Global time-keeping is important, because 'the second' - as defined by the International System of Units (SI) - is what our GPS devices, electrical power grids, and financial networks all rely on.

That's why we use atomic - or microwave - clocks, which measure the vibration of a caesium atom to keep time, just like the tiny swinging of a pendulum. And since 1967, a SI second has been defined as 9,192,631,770 cycles of those vibrations.

But, as specific as that sounds, even the best atomic clocks can still accumulate an error of about 1 nanosecond over a month.

Optical clocks, on the other hand, are even more precise. They work similarly to atomic clocks, but they measure the oscillations of atoms or ions that vibrate at frequencies about 100,000 times higher than microwave frequencies - which is a whole lot faster, and therefore more accurate.

That accuracy comes with some cons though - more complexity and therefore more downtime - which means anything from a few minutes where the optical clocks can't tell time up to two days. And because of that, until recently, they hadn't been considered a viable option for redefining the second and keeping global time.

But the new research describes a system that could actually work.

"We showed that even with the downtimes of today's optical clocks, they still can improve timekeeping," said one of the researchers, Christian Grebing, from the National Metrology Institute of Germany. "We achieved a better performance compared to the very best microwave fountain clocks which have generally been considered less reliable and thus less suitable for the actual implementation of a practical timescale."

To compensate for the downtimes of today's optical clocks, the researchers combined a commercially available atomic clock device called a maser with a strontium optical lattice clock. The maser isn't as accurate, but it worked to cover the downtime of optical clocks.

Obviously, there was still a big gap between the accuracy of the two clocks, but the team overcame that by using an optical frequency comb, which divides the slower optical-based 'tick' to match the faster 'ticks' of the optical clocks. 

"We compared the continuously running maser with our optical clock and corrected the maser frequency as long as we had data available from the optical clock," said Grebing. "During the optical clock's downtimes, the maser runs on its own stably."

The team ran the clock system for 25 days, and the optical clock ran about half the time. Even with downtime of up to two days, they found that the time error was less than 0.20 nanoseconds over the 25 days.

In other words, they would only lose 100 seconds over the age of the Universe - about 14 billion years. That's around 100 times better than atomic clocks.

"Our study is a milestone in terms of practical implementation of optical clocks," said Grebing. "The message is that we could today implement these optical clocks into the time-keeping infrastructure that we have now, and we would gain."

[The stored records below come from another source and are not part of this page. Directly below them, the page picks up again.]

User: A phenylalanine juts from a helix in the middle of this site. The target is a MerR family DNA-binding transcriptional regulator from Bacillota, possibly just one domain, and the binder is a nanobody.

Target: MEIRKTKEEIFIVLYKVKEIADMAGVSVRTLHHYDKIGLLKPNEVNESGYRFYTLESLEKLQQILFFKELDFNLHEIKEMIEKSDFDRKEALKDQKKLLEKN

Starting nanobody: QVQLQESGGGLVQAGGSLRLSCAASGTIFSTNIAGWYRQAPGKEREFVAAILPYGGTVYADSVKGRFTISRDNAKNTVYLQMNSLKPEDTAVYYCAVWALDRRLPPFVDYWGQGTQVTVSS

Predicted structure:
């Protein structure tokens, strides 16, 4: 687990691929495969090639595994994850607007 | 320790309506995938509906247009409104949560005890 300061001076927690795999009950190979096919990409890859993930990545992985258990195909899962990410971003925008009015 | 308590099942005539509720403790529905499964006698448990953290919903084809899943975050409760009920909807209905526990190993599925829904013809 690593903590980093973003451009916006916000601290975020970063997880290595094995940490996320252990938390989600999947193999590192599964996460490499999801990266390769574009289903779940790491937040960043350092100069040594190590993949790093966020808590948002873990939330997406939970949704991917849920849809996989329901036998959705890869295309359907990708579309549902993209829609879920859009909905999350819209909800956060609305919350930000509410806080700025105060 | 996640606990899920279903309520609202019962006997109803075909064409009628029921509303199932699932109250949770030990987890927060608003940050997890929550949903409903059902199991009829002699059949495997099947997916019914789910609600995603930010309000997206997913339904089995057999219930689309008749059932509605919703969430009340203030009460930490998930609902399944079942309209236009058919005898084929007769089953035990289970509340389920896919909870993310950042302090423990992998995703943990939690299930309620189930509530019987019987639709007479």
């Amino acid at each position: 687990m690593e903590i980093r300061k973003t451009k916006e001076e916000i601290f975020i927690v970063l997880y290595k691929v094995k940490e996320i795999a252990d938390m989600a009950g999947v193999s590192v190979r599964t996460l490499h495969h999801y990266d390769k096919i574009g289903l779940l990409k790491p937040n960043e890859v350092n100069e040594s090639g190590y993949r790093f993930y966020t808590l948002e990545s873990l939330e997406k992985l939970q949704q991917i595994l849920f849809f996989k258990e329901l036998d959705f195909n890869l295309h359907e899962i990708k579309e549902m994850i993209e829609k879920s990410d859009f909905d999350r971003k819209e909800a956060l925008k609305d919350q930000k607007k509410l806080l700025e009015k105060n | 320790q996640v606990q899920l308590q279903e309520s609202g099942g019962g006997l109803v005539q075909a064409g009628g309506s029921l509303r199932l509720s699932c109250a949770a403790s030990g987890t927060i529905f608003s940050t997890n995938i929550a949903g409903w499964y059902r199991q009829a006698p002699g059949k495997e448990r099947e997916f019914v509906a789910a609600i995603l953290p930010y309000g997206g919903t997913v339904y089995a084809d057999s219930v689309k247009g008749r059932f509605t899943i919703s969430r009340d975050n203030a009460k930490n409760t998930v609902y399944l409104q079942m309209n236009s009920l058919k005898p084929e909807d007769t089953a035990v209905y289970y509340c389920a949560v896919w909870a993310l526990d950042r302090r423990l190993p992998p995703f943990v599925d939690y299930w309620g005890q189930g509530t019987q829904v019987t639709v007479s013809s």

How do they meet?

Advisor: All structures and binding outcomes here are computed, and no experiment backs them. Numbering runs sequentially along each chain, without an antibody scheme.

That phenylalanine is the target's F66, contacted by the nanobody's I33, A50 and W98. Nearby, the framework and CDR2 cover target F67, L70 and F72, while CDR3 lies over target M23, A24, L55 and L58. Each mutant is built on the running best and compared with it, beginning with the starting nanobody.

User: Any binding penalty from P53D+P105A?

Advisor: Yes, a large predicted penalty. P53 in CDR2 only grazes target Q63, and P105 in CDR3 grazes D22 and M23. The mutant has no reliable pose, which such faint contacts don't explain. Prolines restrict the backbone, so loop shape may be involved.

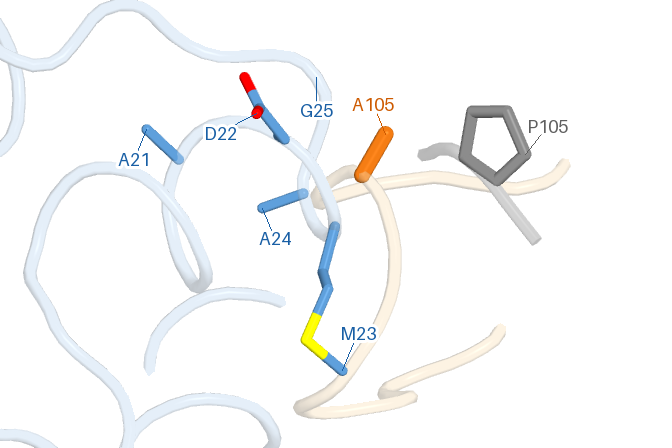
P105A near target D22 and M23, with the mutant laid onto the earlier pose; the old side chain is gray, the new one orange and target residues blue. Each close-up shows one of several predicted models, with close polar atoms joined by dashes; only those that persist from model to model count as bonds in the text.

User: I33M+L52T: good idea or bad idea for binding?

That gain is the ability to squeeze more into every second. Us slow humans wouldn't really notice, but things like financial time stamps would be more specific ,and banks would be able to complete even more transactions per second.

As cool as that is, Grebing says it'll be about a decade until we can truly redefine the SI second, because we need to look into all the available types of optical clocks and assessing which is the best one to move forward with.

"We want to improve the timekeeping infrastructure all over the world by building better and better clocks and integrating them into the time-keeping infrastructure," said Grebing. "What we demonstrated is a first step towards a global improvement of time-keeping."

The research has been published in Optica.